Provided records:
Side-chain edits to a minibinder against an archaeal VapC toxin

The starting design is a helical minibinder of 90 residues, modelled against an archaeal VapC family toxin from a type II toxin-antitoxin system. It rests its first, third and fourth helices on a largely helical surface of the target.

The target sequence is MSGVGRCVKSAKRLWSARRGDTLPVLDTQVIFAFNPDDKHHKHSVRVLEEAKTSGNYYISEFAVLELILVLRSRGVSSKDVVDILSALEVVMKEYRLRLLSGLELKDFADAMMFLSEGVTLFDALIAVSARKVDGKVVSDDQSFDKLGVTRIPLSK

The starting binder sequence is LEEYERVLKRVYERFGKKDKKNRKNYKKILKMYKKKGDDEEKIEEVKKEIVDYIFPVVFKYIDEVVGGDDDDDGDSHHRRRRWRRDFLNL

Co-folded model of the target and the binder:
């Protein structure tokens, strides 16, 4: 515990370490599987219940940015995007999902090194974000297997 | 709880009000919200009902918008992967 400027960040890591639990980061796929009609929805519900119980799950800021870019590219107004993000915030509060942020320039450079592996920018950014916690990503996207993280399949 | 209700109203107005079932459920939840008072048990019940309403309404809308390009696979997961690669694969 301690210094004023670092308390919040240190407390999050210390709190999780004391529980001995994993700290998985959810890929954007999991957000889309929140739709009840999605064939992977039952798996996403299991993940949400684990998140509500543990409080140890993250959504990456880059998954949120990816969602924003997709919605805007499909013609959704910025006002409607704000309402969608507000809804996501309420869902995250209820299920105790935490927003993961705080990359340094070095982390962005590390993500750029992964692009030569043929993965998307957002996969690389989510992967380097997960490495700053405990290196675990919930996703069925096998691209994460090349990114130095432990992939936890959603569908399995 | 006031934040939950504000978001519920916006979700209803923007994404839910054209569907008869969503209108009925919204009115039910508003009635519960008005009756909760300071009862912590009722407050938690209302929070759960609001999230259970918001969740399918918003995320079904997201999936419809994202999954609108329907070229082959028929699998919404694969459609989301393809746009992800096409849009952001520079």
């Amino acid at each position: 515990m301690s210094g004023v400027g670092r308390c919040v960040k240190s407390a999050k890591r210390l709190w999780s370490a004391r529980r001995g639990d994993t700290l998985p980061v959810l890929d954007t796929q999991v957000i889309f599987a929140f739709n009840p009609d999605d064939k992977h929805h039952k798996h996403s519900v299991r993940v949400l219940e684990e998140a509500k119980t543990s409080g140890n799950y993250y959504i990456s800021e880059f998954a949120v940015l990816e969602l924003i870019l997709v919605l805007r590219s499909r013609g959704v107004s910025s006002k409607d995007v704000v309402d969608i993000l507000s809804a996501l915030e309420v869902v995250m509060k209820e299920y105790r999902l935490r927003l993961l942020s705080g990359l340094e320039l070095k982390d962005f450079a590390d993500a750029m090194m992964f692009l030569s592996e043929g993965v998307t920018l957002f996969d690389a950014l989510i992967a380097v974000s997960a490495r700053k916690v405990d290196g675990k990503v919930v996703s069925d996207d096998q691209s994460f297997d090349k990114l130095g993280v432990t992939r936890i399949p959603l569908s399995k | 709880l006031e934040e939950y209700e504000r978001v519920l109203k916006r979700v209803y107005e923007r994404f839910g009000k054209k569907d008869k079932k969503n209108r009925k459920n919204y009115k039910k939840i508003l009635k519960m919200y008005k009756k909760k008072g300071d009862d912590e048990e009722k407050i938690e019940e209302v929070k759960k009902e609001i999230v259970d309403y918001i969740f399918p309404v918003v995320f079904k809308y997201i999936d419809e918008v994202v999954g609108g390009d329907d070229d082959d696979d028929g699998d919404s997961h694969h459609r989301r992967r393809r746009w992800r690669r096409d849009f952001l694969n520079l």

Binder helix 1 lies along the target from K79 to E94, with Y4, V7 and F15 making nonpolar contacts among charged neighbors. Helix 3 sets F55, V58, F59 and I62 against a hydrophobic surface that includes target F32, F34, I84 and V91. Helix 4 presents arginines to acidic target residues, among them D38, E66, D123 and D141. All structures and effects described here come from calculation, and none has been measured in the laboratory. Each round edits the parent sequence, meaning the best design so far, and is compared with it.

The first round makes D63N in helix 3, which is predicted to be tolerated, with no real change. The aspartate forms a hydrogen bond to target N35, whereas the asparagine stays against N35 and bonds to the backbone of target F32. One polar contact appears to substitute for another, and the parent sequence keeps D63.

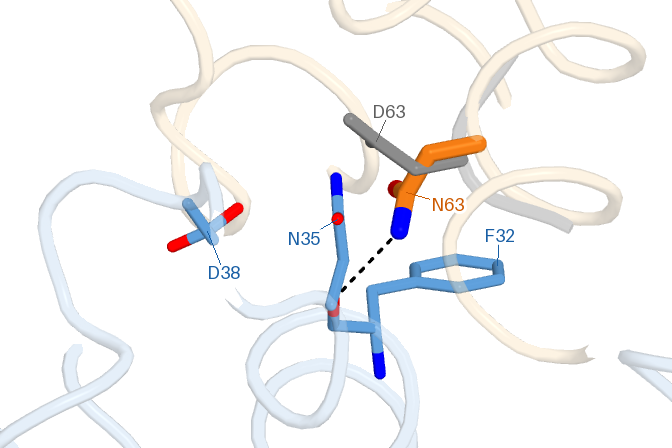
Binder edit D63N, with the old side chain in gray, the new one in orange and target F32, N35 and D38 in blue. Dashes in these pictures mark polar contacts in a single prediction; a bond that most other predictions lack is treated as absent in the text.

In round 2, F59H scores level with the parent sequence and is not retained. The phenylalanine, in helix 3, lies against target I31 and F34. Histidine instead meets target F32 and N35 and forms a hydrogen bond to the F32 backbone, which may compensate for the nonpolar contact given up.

Assigned task:
Please copy the line holding "Binder edit D63N, with" and all lines after it to the end of the records, exactly, and nothing else.

Solution to this task:
Binder edit D63N, with the old side chain in gray, the new one in orange and target F32, N35 and D38 in blue. Dashes in these pictures mark polar contacts in a single prediction; a bond that most other predictions lack is treated as absent in the text.

In round 2, F59H scores level with the parent sequence and is not retained. The phenylalanine, in helix 3, lies against target I31 and F34. Histidine instead meets target F32 and N35 and forms a hydrogen bond to the F32 backbone, which may compensate for the nonpolar contact given up.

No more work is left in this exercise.